Requirement - Every line in the records below between the one holding "Student: What happens" and the one holding "Student: What does M63L", inclusive, is to be set down exactly; all other lines are to be left out.

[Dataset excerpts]

·····

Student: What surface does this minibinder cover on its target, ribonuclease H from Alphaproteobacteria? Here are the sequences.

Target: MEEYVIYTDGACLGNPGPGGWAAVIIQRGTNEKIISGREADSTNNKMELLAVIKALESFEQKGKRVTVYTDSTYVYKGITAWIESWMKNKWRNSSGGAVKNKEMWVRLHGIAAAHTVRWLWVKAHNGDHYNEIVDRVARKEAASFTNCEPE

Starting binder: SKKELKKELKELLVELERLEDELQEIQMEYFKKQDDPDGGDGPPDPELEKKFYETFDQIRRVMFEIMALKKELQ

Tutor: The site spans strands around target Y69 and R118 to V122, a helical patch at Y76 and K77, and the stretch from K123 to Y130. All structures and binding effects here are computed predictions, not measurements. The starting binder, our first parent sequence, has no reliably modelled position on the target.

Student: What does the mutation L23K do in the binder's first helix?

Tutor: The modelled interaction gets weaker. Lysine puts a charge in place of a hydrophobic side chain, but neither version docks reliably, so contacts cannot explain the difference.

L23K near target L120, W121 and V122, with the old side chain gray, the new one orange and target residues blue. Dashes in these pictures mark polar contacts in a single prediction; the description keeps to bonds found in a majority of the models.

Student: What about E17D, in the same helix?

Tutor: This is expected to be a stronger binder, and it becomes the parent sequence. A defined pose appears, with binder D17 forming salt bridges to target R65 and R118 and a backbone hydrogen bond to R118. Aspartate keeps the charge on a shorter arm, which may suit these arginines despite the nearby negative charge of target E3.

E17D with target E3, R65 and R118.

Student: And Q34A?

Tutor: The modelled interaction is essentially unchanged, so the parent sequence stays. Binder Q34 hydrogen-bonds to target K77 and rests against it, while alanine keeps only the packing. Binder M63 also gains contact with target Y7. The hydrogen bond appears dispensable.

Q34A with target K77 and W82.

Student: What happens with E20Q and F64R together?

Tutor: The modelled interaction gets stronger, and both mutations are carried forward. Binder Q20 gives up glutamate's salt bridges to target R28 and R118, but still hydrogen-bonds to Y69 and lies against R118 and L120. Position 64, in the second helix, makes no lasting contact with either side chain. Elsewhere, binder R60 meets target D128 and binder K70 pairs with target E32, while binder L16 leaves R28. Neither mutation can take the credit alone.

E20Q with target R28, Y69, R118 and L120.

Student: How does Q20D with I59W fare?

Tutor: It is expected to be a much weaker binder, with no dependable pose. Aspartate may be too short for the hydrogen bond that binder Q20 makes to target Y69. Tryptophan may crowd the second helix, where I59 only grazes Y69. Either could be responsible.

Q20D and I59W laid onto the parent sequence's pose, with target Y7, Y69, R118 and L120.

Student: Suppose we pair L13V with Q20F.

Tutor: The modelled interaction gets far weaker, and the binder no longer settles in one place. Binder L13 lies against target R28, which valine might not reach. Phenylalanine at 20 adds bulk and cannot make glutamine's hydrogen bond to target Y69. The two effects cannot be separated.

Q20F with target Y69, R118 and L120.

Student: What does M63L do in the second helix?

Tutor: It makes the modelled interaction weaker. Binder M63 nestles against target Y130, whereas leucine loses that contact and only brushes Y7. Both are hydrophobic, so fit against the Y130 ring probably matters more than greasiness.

·····

Exercise answer -
Student: What happens with E20Q and F64R together?

Tutor: The modelled interaction gets stronger, and both mutations are carried forward. Binder Q20 gives up glutamate's salt bridges to target R28 and R118, but still hydrogen-bonds to Y69 and lies against R118 and L120. Position 64, in the second helix, makes no lasting contact with either side chain. Elsewhere, binder R60 meets target D128 and binder K70 pairs with target E32, while binder L16 leaves R28. Neither mutation can take the credit alone.

E20Q with target R28, Y69, R118 and L120.

Student: How does Q20D with I59W fare?

Tutor: It is expected to be a much weaker binder, with no dependable pose. Aspartate may be too short for the hydrogen bond that binder Q20 makes to target Y69. Tryptophan may crowd the second helix, where I59 only grazes Y69. Either could be responsible.

Q20D and I59W laid onto the parent sequence's pose, with target Y7, Y69, R118 and L120.

Student: Suppose we pair L13V with Q20F.

Tutor: The modelled interaction gets far weaker, and the binder no longer settles in one place. Binder L13 lies against target R28, which valine might not reach. Phenylalanine at 20 adds bulk and cannot make glutamine's hydrogen bond to target Y69. The two effects cannot be separated.

Q20F with target Y69, R118 and L120.

Student: What does M63L do in the second helix?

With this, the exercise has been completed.